The hostile environment that spawned the Windrush scandal was no accident. It’s indicative of a culture that has enshrined racist rhetoric into practice. Dawn Butler described May’s hostile environment as the new face of Tory institutional racism, “ever present from Stephen Lawrence to Windrush”. She’s right.

In 2011, Theresa May vowed to get rid of Article 8 (the right to family life) of the European Convention on Human Rights because, she claimed, it “perverted” the removal of “illegal immigrants”. Her competence as Home Secretary was called into question when it emerged that the example she cited, that of a pet cat scuppering deportation, was untrue and appeared to have been lifted, “word for word,” from a speech made by (then) UKIP leader, Nigel Farage. In fact, the case had been mishandled by immigration officials.

The morality of her contempt for the right to family life largely escaped scrutiny and went on to underpin the 2014 immigration Act. It should come as no surprise that this resulted in the Windrush scandal that has seen families ripped apart, denied access to jobs, health care, justice, dignity and hope. Diane Abbott, Jeremy Corbyn and John McDonnell anticipated the “unintended” consequences for Commonwealth citizens and voted against it.
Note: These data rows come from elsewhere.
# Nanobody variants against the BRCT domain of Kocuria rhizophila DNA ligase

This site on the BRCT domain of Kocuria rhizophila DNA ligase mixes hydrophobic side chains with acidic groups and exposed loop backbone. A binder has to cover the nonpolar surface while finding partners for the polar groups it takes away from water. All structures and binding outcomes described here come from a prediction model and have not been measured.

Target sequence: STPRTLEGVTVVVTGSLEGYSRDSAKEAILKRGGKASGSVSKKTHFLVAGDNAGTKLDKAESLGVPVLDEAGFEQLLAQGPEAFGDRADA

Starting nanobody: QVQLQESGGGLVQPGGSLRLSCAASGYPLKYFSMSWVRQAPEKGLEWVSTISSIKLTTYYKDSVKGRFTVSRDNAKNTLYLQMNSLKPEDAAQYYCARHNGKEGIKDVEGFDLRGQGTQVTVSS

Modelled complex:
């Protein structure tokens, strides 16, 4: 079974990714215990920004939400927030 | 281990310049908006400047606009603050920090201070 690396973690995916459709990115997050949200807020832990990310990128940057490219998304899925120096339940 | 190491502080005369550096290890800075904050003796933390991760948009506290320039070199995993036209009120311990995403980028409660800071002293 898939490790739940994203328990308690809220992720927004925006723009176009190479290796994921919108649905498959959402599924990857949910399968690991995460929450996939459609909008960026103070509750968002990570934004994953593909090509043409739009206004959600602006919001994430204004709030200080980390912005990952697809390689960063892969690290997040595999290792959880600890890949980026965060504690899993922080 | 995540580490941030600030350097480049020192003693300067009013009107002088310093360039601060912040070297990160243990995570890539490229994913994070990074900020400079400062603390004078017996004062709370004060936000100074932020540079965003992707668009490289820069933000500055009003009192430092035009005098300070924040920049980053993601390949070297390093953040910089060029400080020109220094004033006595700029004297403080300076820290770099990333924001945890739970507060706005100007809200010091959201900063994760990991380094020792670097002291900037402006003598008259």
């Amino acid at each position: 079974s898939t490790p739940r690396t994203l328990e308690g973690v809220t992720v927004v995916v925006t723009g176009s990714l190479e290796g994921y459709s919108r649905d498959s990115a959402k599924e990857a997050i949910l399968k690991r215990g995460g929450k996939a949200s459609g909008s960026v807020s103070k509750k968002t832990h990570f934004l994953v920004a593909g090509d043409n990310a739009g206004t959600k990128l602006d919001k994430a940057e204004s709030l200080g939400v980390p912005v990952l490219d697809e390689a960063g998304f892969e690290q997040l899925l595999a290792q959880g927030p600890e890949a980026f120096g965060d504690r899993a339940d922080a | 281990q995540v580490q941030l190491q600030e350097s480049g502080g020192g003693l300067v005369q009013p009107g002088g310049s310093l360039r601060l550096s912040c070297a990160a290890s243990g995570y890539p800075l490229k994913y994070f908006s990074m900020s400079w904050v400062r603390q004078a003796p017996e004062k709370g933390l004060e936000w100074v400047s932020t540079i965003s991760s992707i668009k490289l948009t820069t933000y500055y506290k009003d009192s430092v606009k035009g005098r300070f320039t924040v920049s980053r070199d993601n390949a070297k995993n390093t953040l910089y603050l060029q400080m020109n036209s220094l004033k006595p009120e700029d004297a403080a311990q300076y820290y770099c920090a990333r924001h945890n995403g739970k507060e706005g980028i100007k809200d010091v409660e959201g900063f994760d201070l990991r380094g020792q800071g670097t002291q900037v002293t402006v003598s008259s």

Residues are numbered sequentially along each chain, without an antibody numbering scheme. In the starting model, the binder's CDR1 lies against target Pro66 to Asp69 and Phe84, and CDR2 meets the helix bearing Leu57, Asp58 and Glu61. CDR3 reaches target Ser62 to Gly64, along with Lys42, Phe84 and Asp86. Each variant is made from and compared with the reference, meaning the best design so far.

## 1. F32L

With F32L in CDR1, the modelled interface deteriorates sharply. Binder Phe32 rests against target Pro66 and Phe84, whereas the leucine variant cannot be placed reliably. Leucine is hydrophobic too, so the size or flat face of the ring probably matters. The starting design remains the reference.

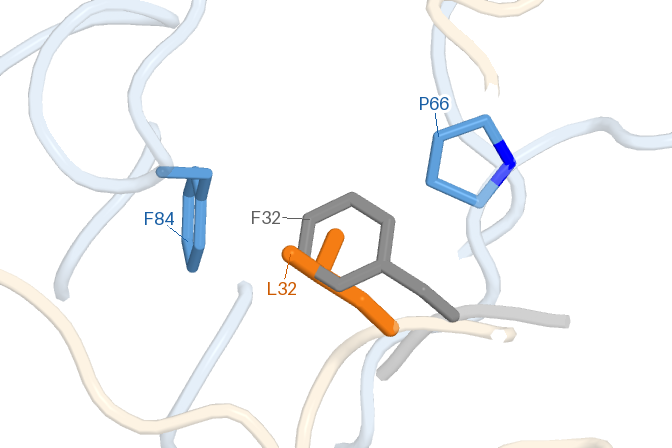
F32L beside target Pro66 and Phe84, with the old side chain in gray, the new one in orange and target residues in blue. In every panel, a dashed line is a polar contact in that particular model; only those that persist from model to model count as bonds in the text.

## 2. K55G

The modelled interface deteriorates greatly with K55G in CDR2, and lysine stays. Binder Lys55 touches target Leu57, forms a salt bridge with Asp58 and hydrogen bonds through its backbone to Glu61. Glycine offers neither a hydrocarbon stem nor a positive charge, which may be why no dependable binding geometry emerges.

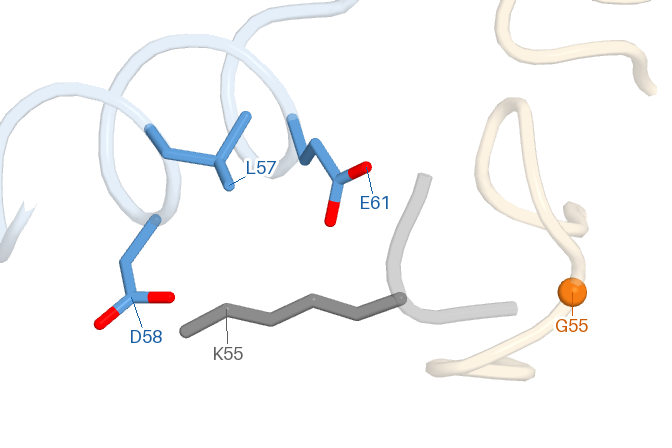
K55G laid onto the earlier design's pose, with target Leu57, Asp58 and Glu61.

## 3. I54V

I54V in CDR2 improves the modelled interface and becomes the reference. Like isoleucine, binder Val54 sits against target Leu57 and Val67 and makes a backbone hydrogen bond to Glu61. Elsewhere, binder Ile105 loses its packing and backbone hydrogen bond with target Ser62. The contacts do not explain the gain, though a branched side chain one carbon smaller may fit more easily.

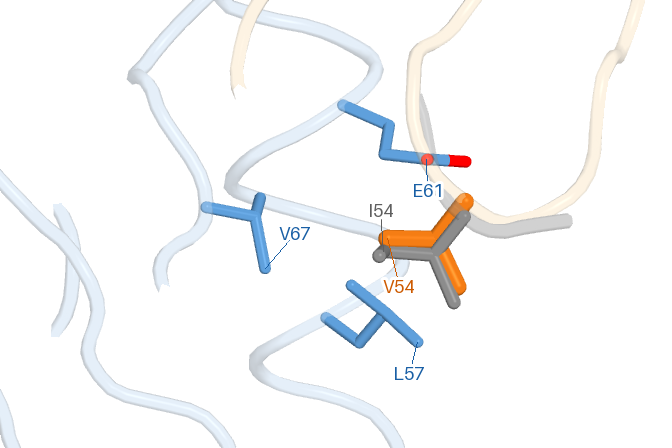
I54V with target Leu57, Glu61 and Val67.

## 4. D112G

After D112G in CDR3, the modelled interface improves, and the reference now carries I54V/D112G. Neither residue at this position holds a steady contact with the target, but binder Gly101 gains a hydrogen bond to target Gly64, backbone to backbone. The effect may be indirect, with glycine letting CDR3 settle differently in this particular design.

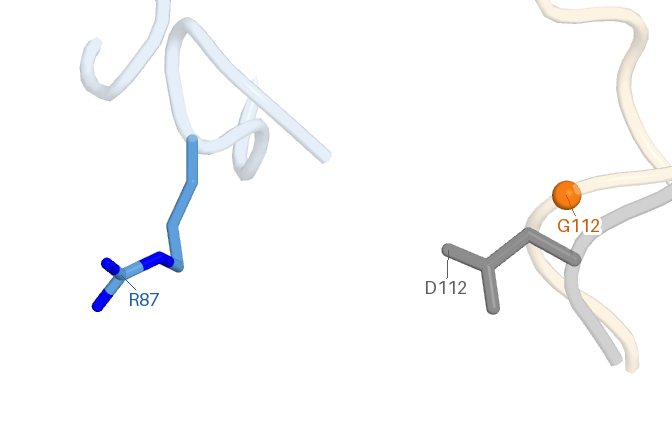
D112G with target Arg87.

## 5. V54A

Racism has rarely been career limiting in the Tory party. In 2011, Tory Dover councillor, Bob Frost, described people involved in the Tottenham riots as “jungle bunnies”. He lost his job as a Maths teacher, but the Conservative Party only suspended him for two months. The emergence of Oliver Letwin’s sinister racist memo in 2015 did not result in him being sacked as David Cameron’s policy adviser.
Under Theresa May’s leadership, racism has become mainstream Tory policy. Directly (and indirectly) discriminating against black and brown skinned people - with impunity. When Theresa May appointed Boris Johnson as Foreign Secretary, it seems she deleted the traditional job requirement, “Portfolio of diplomacy” and replaced it with, “Portfolio of racist remarks”.
As Commonwealth leaders gathered in London amidst the Windrush scandal, who better to mollify the mood, than Johnson? Regaling delegates with stories about “flag waving piccaninnies” and “Pangas” with “watermelon smiles”.
If a Labour Politician made even one of those remarks, they would be hounded out of office, and rightly so. Having been suspended for using the racist term “N***** in the woodpile” in July, Anne-Marie Morris had the whip re-instated after only five months. 
At least 12 Tory candidates had to withdraw from the today's elections having been suspended amid accusations of anti-antisemitism, Islamophobia and far right links. One of whom, a former UKIP candidate is alleged to have racially abused Diane Abbott on social media.

Theresa May should not be surprised that her "Go home" buses, hostile immigration environment, the appointment of Boris Johnson as Foreign Minister and her tolerance of racism generally, has acted as a recruitment sergeant for the far right. As David Lammy said, If you lie down with dogs, you get up with fleas.

It doesn’t have to be this way. Today is channel your anger into action day. All you have to do is get up, get ready and vote the Tories out of your town!